On Fri, Aug 17, 2018 at 7:04 PM Rob Landley <rob@xxxxxxxxxxx> wrote:
> On 07/31/2018 07:56 AM, Arnd Bergmann wrote:
> > On Fri, Jul 27, 2018 at 6:20 PM, Rob Landley <rob@xxxxxxxxxxx> wrote:
> >> On 07/24/2018 03:21 PM, Christoph Hellwig wrote:
> >>> On Tue, Jul 24, 2018 at 02:01:42PM +0200, Christoph Hellwig wrote:
> >>>> Hi all,
> > If you hack on it, please convert the dmaengine platform data to use
> > a dma_slave_map array to pass the data into the dmaengine driver,
>
> The dmatest module didn't need it? I don't see why the ethernet driver would?
> (Isn't the point of an allocator to allocate from a request?)

I guess you have hit two of the special cases here:

- dmatest uses the memory-to-memory DMA engine interface, not the slave
API, so you don't have to configure a slave at all

- smc91x (and its smc911x.c relative) are apparently special in that they
use they use the DMA slave API but (AFAICT) require programming
the dmaengine hardware into a memory-to-memory transfer with no
DMA slave request signal and completely synchronous operation
(the IRQ handler polls for the DMA descriptor to be complete),
see also https://lkml.org/lkml/2018/4/3/464 for the discussion about
the recent rework of that driver's implementation.

> > mapping the settings from a (pdev-name, channel-id) tuple to a pointer
> > that describes the channel configuration rather than having the
> > mapping from an numerical slave_id to a struct sh_dmae_slave_config
> > in the setup files. It should be a fairly mechanical conversion.
>
> I think all 8 channels are generic. Drivers should be able to grab them and
> release them at will, why does it need a table?
>
> (I say this not having made the smc91x.c driver use this yet, its "conversion"
> to device tree left it full of PXA #ifdefs and constants, and I've tried the

Another point about smc91x is that it only uses DMA on the PXA platform,
which is not part of the "multiplatform" ARM setup. It's likely that no
other platform actually has a DMA engine that can talk to this device in
the absence of a request signal, or that on more modern CPU cores,
a readsl() is actually just as fast, but it avoids the setup cost of talking
to the dma engine. Possibly both of the above.

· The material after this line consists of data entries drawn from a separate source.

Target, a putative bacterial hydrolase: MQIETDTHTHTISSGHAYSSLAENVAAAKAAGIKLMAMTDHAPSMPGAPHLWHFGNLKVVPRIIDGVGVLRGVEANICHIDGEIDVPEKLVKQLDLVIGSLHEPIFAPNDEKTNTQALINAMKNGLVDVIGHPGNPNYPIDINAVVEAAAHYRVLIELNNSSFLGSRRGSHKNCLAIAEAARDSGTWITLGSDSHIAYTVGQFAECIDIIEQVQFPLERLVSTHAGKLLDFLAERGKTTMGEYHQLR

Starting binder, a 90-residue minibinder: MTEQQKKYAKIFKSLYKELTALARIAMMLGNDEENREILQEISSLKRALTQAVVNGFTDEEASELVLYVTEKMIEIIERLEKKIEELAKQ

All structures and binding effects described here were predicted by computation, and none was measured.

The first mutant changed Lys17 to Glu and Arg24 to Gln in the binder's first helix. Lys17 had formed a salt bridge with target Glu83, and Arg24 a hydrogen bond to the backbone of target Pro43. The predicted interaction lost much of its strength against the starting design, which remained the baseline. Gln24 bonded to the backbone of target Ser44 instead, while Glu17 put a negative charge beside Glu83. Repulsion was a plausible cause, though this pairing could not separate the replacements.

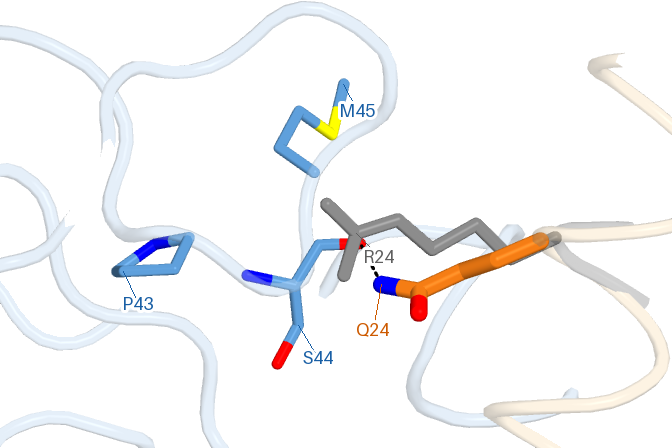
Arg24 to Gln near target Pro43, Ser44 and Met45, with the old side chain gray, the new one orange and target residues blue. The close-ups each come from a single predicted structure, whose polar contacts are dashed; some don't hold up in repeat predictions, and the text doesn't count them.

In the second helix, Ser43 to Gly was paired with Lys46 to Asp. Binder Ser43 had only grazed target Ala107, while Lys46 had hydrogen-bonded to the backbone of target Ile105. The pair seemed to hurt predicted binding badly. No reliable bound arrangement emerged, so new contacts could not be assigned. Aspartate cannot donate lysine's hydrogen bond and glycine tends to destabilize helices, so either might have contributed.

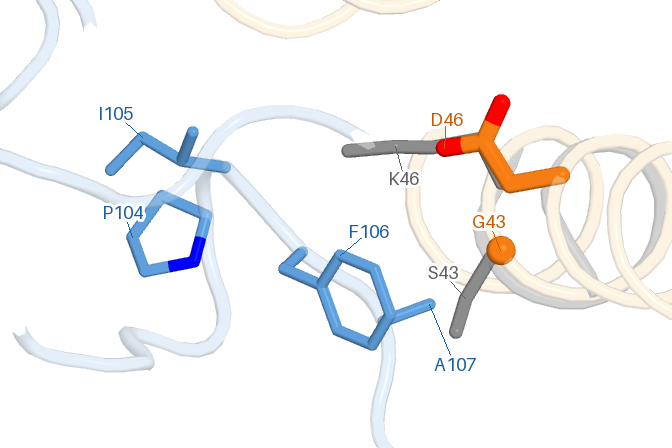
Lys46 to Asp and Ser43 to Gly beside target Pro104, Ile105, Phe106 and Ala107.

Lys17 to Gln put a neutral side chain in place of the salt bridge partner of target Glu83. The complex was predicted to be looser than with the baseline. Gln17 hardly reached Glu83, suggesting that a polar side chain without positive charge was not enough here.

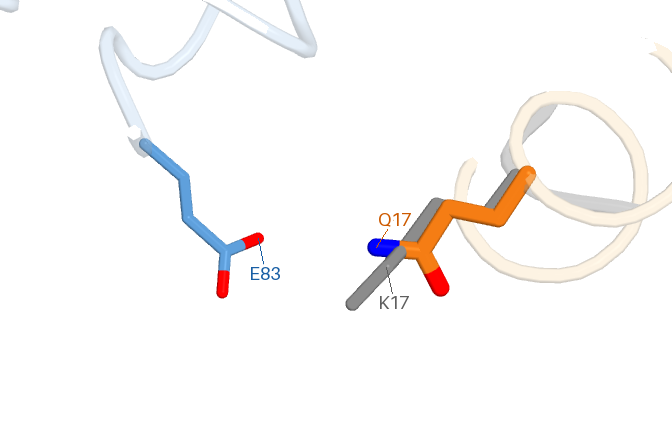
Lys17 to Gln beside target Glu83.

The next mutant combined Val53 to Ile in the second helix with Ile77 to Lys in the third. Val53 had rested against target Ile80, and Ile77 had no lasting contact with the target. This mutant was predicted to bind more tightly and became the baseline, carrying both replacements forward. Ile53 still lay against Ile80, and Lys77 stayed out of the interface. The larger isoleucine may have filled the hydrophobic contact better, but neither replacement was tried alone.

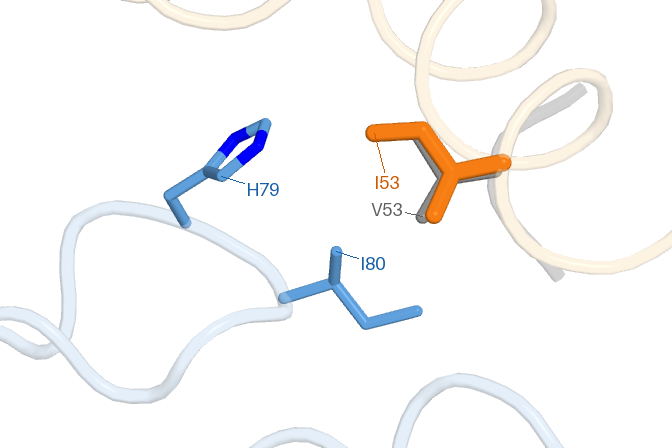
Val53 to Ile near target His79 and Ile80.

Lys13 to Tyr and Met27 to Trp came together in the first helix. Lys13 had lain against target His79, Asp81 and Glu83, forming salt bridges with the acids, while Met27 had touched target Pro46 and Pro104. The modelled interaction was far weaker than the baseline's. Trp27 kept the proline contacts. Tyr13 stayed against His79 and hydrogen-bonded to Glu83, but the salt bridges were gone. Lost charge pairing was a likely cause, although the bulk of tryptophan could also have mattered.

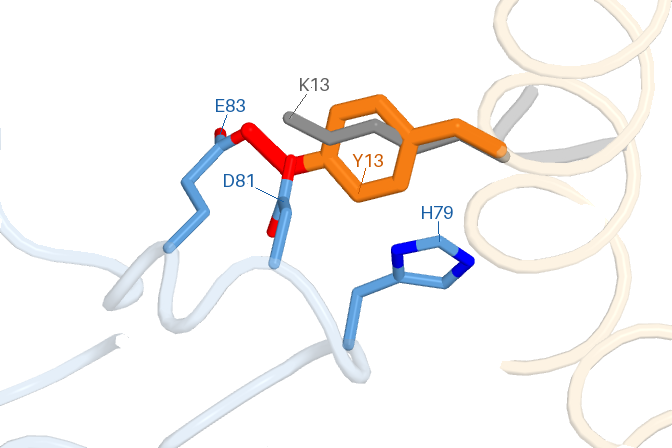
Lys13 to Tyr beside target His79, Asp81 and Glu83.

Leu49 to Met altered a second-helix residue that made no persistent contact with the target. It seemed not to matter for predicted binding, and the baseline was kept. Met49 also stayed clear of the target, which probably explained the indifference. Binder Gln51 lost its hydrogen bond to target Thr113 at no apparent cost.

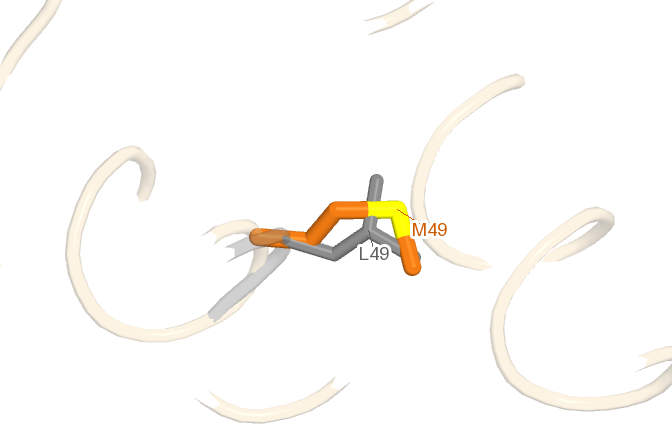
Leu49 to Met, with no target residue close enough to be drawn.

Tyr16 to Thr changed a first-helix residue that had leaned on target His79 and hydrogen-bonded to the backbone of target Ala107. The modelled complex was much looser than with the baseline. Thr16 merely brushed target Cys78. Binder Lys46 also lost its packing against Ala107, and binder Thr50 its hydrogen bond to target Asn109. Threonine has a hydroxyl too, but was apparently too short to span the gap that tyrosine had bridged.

> last half-dozen kernel releases and qemu releases and have yet to find an arm
> mainstone board under qemu that _doesn't_ time out trying to use DMA with this
> card. But that's another post...)

Is smc91x the only driver that you want to make use of the DMA engine?
I suspect that every other one currently relies on passing a slave ID
shdma_chan_filter into dma_request_slave_channel_compat() or
dma_request_channel() , which are some of the interfaces we want to
remove in the future, to make everything work the same across
all platforms.

shdma_chan_filter() is one of those that expect its pointer argument to
be a number that is in turn associated with an sh_dmae_slave_config
structure in the platform data of the dma engine. What the newer
dma_request_chan() interface does is to pass a pointer to the
slave device and a string as identifier for the same data, which then
gets associated through the dma_slave_map. On smc91x, both
the device and name argument are NULL, which triggers the special
case in the pxa dmaengine driver.

> > The other part I noticed is arch/sh/drivers/dma/*, which appears to
> > be entirely unused, and should probably removed.
>
> I had to switch that off to get this to work, yes. I believe it predates
> dmaengine and was obsoleted by it.

Ok. Have you found any reason to keep it around though?